Tuesday, 27 March 2012

Freedom to be an idiot?

A student is in prison this evening for making racist abusive comments on twitter.  Googling around, its relatively easy to find what he said, and it is repugnant and disgusting and absolutely utterly inexcusable.  But its still a worrying development that it's possible to be arrested and imprisoned for, essentially, being a horrible person.

I don't like sexism, racism, homophobia, or transphobia and i really don't want to read or hear what horrible people have to say.  But actually, i'd rather they said it, then i know to avoid them.  It's easy to find areas of the net to get angry about, and its just as easy not to go to them and go somewhere more fun instead.
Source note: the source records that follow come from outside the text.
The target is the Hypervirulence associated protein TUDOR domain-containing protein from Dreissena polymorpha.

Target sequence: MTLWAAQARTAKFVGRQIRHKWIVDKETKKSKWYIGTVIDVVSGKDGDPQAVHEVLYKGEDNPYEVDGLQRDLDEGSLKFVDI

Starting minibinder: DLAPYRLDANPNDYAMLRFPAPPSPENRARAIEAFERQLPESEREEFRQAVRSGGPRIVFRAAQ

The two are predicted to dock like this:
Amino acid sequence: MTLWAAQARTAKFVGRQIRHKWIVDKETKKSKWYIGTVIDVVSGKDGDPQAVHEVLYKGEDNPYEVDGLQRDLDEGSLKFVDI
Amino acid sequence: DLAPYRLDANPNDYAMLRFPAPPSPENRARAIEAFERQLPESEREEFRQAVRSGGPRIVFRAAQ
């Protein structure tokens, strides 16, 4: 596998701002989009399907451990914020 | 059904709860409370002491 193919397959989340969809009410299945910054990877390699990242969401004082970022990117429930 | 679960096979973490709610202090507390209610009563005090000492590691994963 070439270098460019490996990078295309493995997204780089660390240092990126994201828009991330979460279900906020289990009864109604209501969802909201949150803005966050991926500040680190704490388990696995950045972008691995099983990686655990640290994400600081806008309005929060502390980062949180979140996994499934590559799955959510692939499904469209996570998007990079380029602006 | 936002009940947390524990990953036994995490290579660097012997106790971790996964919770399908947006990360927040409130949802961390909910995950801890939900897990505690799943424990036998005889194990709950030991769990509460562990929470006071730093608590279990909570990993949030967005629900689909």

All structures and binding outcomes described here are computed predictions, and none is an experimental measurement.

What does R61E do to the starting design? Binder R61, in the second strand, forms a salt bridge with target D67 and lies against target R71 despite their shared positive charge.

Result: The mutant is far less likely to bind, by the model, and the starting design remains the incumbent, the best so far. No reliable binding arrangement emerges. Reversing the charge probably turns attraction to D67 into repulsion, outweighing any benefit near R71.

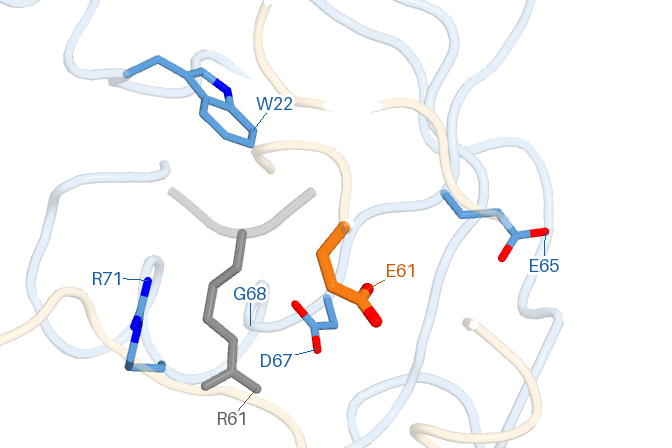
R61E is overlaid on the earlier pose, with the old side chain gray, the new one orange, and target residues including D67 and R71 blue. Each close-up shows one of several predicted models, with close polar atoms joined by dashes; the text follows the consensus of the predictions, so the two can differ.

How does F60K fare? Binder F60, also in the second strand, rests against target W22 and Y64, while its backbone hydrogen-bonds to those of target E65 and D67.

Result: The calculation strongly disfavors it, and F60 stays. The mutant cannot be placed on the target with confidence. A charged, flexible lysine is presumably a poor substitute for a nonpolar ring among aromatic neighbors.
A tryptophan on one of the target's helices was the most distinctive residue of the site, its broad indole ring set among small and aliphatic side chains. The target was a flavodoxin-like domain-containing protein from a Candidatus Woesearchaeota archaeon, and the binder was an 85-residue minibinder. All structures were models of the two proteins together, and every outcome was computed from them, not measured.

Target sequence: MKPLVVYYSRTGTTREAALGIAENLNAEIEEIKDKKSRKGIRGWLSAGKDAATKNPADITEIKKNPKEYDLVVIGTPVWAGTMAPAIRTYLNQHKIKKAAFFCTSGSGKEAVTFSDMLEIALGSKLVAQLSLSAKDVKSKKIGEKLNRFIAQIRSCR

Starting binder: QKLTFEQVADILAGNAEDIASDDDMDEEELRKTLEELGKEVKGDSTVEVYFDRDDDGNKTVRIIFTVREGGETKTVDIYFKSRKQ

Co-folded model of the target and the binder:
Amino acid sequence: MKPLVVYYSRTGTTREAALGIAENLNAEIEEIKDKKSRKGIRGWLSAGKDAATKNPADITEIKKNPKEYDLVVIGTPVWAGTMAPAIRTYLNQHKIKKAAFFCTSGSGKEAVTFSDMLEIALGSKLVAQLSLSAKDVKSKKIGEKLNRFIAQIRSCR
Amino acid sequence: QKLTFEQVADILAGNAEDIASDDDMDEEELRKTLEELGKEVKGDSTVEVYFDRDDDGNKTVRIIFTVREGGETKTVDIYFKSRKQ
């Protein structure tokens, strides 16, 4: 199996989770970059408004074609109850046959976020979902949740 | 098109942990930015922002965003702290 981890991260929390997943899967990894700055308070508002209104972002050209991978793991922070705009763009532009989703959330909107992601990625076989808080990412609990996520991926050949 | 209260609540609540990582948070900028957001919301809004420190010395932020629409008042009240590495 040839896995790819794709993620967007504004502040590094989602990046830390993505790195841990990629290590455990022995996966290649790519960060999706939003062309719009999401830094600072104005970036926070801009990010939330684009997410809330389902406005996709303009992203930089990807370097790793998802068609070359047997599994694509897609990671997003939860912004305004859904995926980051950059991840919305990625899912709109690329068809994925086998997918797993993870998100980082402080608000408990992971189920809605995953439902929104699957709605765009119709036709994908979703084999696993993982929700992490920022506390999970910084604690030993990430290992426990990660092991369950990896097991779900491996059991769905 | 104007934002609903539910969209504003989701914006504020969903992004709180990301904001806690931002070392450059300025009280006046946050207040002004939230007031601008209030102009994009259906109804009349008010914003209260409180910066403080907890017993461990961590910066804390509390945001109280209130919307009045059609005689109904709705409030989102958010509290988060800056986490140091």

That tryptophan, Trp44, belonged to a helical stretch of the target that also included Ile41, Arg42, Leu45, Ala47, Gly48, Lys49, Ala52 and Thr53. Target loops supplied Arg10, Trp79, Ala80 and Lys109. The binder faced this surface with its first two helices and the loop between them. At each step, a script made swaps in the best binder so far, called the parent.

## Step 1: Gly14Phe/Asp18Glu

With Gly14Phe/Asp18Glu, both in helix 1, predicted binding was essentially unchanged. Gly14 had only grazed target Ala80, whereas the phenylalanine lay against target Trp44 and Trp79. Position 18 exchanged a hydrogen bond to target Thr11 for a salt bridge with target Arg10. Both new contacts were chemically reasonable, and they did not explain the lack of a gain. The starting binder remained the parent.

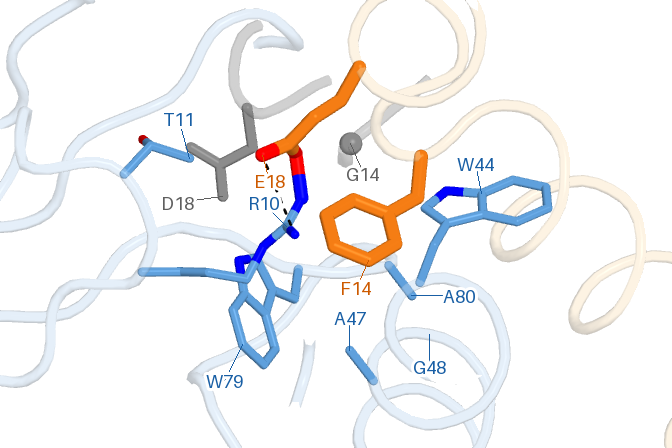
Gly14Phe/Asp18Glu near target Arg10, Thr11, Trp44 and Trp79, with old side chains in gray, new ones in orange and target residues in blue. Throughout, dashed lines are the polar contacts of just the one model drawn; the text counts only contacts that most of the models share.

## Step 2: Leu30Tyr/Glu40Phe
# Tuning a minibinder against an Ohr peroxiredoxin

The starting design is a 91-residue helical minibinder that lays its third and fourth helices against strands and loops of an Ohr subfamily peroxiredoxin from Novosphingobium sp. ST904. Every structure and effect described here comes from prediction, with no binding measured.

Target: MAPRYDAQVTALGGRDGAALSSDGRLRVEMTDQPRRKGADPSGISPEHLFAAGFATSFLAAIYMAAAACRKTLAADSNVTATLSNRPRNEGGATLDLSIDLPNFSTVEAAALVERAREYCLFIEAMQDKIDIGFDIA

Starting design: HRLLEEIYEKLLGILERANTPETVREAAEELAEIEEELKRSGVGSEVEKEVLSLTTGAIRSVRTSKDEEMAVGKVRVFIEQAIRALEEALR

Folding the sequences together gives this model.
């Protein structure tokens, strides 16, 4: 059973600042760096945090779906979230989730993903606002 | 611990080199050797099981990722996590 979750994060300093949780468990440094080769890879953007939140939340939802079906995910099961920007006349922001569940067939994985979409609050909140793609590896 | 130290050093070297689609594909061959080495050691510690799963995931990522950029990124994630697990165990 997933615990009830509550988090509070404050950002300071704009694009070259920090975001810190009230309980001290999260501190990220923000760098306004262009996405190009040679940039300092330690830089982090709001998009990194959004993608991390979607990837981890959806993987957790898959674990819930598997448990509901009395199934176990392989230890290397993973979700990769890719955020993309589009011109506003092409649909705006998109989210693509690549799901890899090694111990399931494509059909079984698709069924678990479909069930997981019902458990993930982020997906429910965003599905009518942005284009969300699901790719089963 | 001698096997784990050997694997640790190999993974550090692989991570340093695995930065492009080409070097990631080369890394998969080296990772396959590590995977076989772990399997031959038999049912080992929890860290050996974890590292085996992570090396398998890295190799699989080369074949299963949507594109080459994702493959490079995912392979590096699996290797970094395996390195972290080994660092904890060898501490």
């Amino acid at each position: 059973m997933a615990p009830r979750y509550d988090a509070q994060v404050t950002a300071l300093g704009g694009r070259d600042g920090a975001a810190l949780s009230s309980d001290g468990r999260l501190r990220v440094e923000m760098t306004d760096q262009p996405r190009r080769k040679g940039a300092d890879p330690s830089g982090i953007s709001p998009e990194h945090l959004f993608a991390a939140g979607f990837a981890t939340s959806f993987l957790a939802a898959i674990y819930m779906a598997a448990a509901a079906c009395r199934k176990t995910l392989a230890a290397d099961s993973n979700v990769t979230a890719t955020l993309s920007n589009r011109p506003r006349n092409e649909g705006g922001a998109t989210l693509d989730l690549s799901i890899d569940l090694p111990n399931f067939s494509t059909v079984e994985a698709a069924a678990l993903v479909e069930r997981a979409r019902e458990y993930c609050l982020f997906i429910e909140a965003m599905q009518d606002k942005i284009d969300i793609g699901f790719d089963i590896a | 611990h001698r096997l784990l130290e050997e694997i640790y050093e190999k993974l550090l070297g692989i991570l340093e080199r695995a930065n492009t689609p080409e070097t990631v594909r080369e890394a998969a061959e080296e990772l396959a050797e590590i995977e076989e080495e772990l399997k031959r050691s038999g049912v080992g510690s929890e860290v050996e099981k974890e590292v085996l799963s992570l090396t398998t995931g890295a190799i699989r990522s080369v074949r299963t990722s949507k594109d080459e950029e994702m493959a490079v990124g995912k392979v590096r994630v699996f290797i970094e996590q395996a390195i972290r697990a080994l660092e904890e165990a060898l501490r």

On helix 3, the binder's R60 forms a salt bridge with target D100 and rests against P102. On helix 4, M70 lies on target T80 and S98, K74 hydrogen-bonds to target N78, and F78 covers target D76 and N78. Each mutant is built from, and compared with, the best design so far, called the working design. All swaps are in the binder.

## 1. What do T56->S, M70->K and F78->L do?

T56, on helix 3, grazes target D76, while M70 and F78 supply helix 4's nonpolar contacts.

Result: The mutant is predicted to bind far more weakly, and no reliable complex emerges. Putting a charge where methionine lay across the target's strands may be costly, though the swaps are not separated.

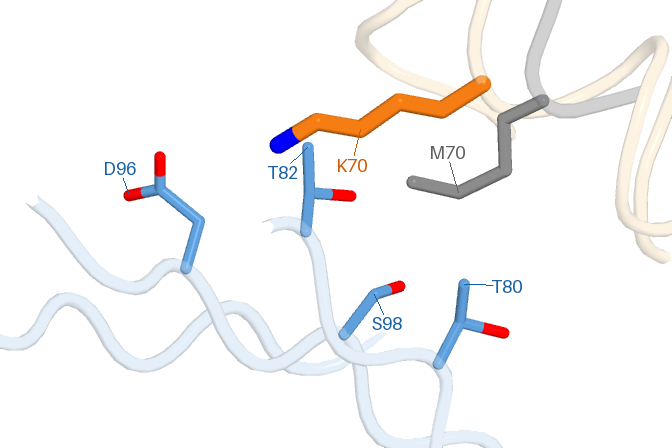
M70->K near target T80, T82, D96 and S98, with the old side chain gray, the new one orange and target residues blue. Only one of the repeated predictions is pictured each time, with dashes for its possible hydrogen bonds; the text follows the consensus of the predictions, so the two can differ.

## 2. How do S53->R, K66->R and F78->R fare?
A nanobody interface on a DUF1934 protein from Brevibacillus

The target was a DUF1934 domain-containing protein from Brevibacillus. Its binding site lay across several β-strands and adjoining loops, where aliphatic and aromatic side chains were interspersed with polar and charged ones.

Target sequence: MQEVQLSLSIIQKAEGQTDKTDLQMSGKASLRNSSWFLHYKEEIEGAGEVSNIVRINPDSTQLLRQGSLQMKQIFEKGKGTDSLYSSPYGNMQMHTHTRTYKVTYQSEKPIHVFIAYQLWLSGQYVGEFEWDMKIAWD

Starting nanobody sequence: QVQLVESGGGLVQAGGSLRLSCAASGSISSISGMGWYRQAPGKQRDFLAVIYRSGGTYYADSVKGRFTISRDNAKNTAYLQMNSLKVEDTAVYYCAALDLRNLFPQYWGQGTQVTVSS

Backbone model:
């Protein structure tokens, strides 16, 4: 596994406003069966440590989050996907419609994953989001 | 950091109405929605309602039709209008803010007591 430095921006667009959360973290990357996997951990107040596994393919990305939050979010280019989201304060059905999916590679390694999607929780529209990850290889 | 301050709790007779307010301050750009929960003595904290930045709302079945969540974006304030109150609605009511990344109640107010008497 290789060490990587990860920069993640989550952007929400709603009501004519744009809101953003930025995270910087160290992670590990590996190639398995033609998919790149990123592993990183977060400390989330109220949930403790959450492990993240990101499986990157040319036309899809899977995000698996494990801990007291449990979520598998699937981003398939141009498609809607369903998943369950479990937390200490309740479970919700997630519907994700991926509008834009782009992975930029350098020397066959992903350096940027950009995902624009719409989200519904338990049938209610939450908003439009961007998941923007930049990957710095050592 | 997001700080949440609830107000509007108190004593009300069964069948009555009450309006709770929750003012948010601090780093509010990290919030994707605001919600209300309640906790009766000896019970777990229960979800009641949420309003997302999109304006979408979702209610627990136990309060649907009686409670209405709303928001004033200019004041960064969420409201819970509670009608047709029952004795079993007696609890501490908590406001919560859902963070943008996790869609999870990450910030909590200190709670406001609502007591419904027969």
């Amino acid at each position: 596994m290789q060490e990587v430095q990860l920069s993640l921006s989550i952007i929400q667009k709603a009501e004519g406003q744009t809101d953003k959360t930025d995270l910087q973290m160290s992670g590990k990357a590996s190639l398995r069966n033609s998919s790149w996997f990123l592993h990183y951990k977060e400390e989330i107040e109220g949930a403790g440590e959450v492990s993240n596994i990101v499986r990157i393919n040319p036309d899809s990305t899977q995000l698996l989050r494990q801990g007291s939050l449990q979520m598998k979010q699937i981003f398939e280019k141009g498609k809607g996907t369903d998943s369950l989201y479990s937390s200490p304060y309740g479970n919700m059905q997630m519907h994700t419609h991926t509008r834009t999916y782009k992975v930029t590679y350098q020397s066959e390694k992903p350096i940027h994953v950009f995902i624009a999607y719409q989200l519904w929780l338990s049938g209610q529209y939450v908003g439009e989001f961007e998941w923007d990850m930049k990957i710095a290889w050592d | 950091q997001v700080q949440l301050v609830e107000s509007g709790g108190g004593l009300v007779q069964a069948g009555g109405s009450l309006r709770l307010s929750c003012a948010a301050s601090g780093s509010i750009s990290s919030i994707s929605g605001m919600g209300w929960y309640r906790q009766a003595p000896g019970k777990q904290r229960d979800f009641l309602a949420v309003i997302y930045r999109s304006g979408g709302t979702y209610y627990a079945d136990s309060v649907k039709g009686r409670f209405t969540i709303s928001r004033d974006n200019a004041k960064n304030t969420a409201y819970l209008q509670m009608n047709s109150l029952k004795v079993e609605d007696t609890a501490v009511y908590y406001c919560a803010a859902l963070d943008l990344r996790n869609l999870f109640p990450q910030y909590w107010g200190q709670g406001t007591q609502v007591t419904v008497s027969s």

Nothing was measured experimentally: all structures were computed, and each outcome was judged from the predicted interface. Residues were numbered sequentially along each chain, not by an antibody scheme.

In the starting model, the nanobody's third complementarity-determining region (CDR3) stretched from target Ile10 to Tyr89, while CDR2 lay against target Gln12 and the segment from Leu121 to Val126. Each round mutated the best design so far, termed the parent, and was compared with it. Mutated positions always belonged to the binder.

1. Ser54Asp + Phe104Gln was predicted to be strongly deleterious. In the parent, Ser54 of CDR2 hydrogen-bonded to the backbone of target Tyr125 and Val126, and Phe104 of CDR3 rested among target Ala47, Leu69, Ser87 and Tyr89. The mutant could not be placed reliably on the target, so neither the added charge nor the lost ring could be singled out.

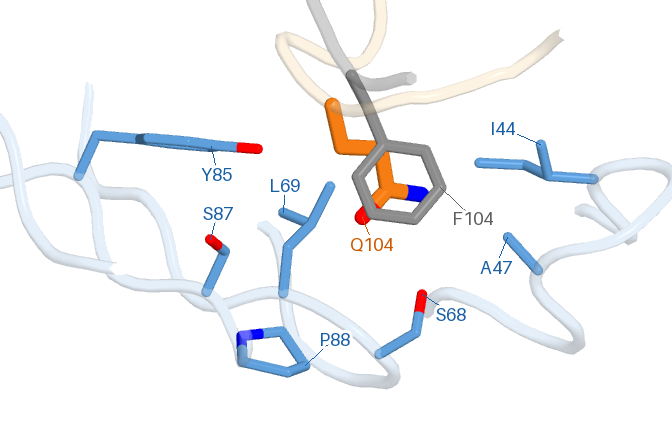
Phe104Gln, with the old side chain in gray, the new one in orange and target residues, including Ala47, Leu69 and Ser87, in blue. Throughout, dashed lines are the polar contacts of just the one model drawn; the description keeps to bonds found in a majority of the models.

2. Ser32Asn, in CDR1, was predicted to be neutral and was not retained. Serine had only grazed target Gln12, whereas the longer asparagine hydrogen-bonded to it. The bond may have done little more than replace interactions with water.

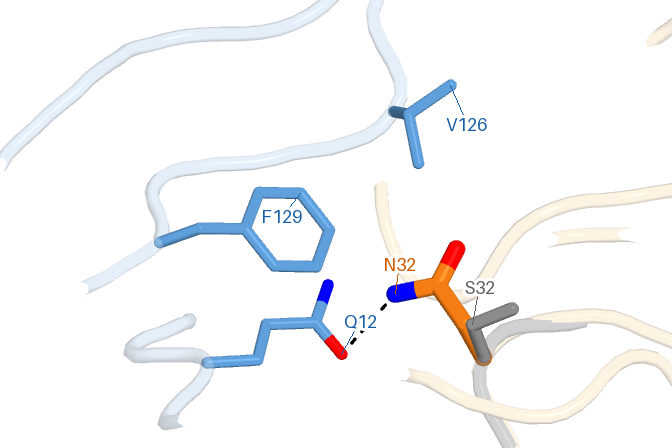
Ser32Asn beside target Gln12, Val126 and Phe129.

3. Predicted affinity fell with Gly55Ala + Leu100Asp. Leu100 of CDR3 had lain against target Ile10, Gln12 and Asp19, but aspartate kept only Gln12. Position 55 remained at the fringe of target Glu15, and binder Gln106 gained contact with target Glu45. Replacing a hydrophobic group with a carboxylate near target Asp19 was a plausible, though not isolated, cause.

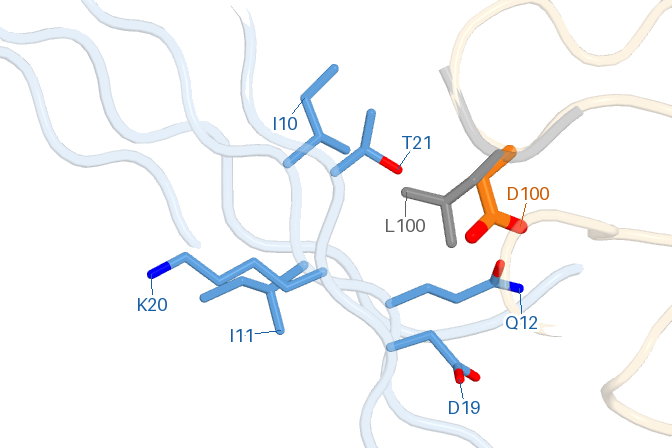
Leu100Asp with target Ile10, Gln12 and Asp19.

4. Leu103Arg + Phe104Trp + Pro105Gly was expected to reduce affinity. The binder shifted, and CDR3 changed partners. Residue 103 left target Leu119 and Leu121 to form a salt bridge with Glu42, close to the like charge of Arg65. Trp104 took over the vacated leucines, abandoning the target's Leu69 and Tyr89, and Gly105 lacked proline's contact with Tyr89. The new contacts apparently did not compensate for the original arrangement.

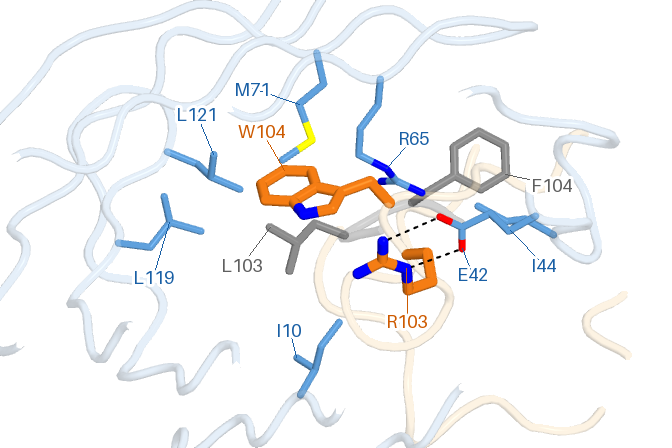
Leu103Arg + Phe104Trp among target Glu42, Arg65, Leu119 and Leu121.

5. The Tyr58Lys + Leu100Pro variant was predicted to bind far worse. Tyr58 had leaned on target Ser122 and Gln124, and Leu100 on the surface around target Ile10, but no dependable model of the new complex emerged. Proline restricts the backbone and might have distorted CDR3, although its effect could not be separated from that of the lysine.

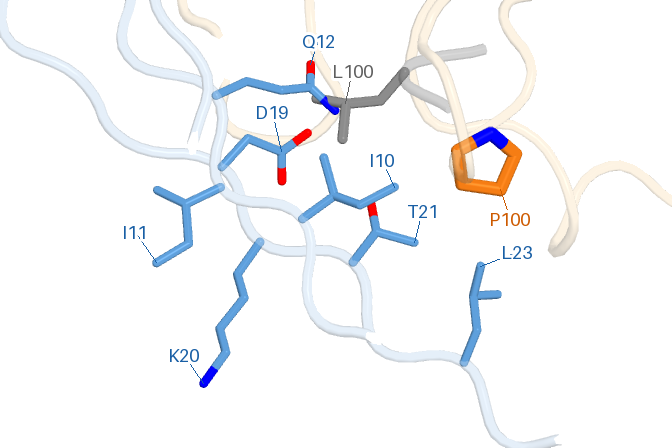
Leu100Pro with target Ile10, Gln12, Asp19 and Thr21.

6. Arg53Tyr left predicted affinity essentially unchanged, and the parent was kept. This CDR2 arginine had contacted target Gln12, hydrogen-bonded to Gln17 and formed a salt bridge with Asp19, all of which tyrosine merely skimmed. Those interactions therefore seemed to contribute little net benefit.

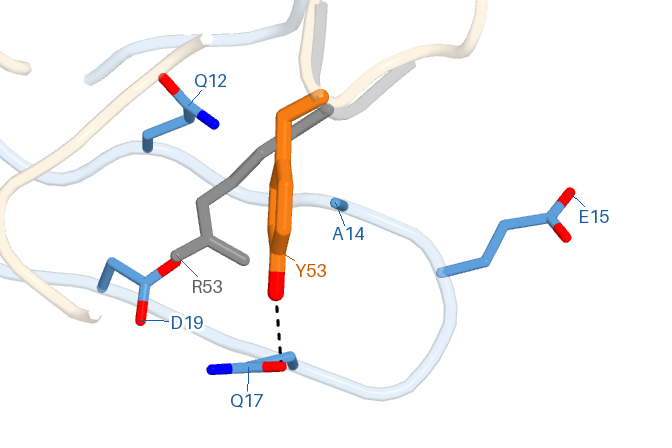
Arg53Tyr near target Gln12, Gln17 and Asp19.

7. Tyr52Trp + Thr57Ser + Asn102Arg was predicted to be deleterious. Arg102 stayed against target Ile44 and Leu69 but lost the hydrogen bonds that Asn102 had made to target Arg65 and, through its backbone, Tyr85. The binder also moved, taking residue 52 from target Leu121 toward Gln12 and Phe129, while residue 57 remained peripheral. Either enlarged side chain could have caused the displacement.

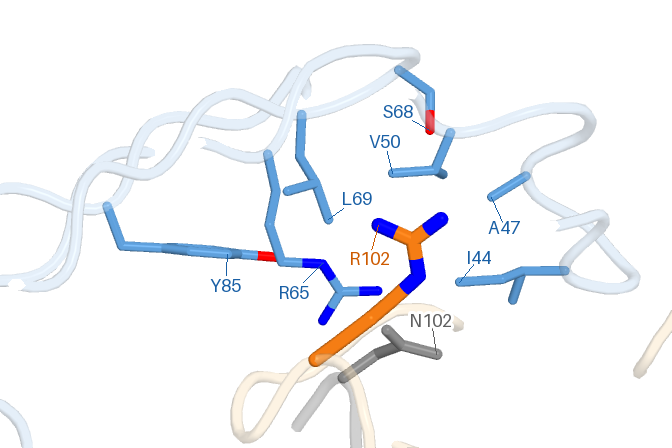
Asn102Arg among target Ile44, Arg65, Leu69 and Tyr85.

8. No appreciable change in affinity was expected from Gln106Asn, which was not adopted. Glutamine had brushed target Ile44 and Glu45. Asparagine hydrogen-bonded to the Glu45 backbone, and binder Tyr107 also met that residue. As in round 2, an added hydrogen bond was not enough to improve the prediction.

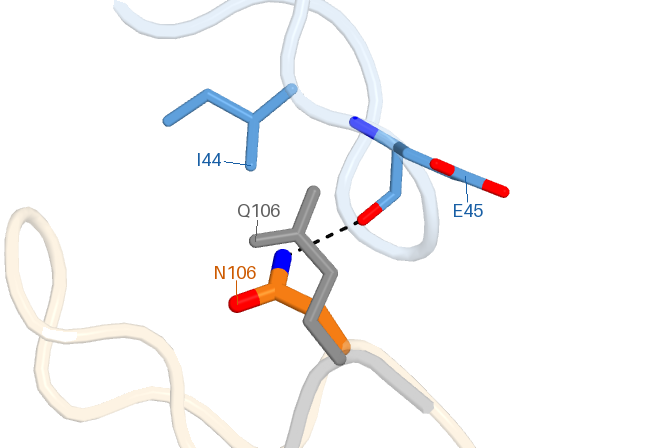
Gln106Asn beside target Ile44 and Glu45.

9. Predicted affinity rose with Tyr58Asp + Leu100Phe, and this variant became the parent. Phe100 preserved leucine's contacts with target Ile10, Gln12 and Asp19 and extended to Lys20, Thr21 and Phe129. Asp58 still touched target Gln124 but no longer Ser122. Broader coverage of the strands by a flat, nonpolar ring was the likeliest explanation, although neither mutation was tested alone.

It doesn't take much to start wondering about 1984's Thought Police, who weren't really thought police, but speech police.  We have laws against racial hatred, religious hatred, inciting violence and more, but is social media a platform where these laws should be enforced? And if so, does that mean that works of art or music, or film that can be seen as incitement to riot or insurrection should also lead to arrest?

Would Chuck D be arrested if he wrote these words:

Elvis was a hero to most
But he never meant shit to me you see
Straight up racist that sucker was
Simple and plain
Mother fuck him and John Wayne

in the UK 2012 rather than the USA in 1989?

So where do we draw the line?  The internet is an anarchic medium; anyone can put anything up they like, and that's the beauty of it and it's greatest weakness. The UK doesn't have a constitutional right to freedom of speech as laid down in, for instance, the constitution of the US.  It has a tradition of it though, and that's something that's much harder to get rid of.

The wikiocracy is the voice of the average, and averages can't exist without extremes.  At the extreme ends of humans we see Stalin and Gandhi, both heroes to some and villains to others; we see the greatest levels of stupidity and the greatest leaps of human intelligence.  If we imprison people for saying what's on their mind because we disagree of find it offensive, what happens when someone else takes offence to something we've said?  Are we all ready to defend our words in court?

1 comment:

  1. While there is no doubting that what he said was utterly foul and deserving of contempt, I certainly don't think it should have dropped him in jail. Short of incitement, as you say, I don't think there should be anything that must remain unsaid - no matter how offensive, unpleasant, or contrary, no matter how much it may hurt someone's feelings, it doesn't matter - unless it can be shown that someone's words cause, or have caused, demonstrable harm, nothing should be taboo.

    Censorship is always a tool of oppression, never protection (although it frequently pretends to be about protecting people). It's about limiting thought by restricting expression; if you can get people out of the habit of saying it, the idea goes, they'll eventually stop thinking it. Sadly for the all-powerful "them", that never works - if you stifle expression, it explodes out in more damaging ways.

    "Sunlight is the best disinfectant" was never more true; if you let a bigot, a racist, a homophobe, a sexist, or just a regular idiot speak, they will expose themselves - if you stop them, they'll just be another martyr on the pyre in the name of free speech. Right now there will be those in the BNP or EDL who'll see this guy as an example of "political correctness gone mad" (or some other such bullshit excuse for them being racist dicks), and he will be held up as proof that "Britain's turning into a big-bruvva, nanny-state!"

    Like Nick Griffin's appearance on Question Time, it's always better to let these morons speak, expose their ignorance and bigotry, and they will shoot themselves in the foot without the rest of us having to lift a finger ... people will see them for what they are.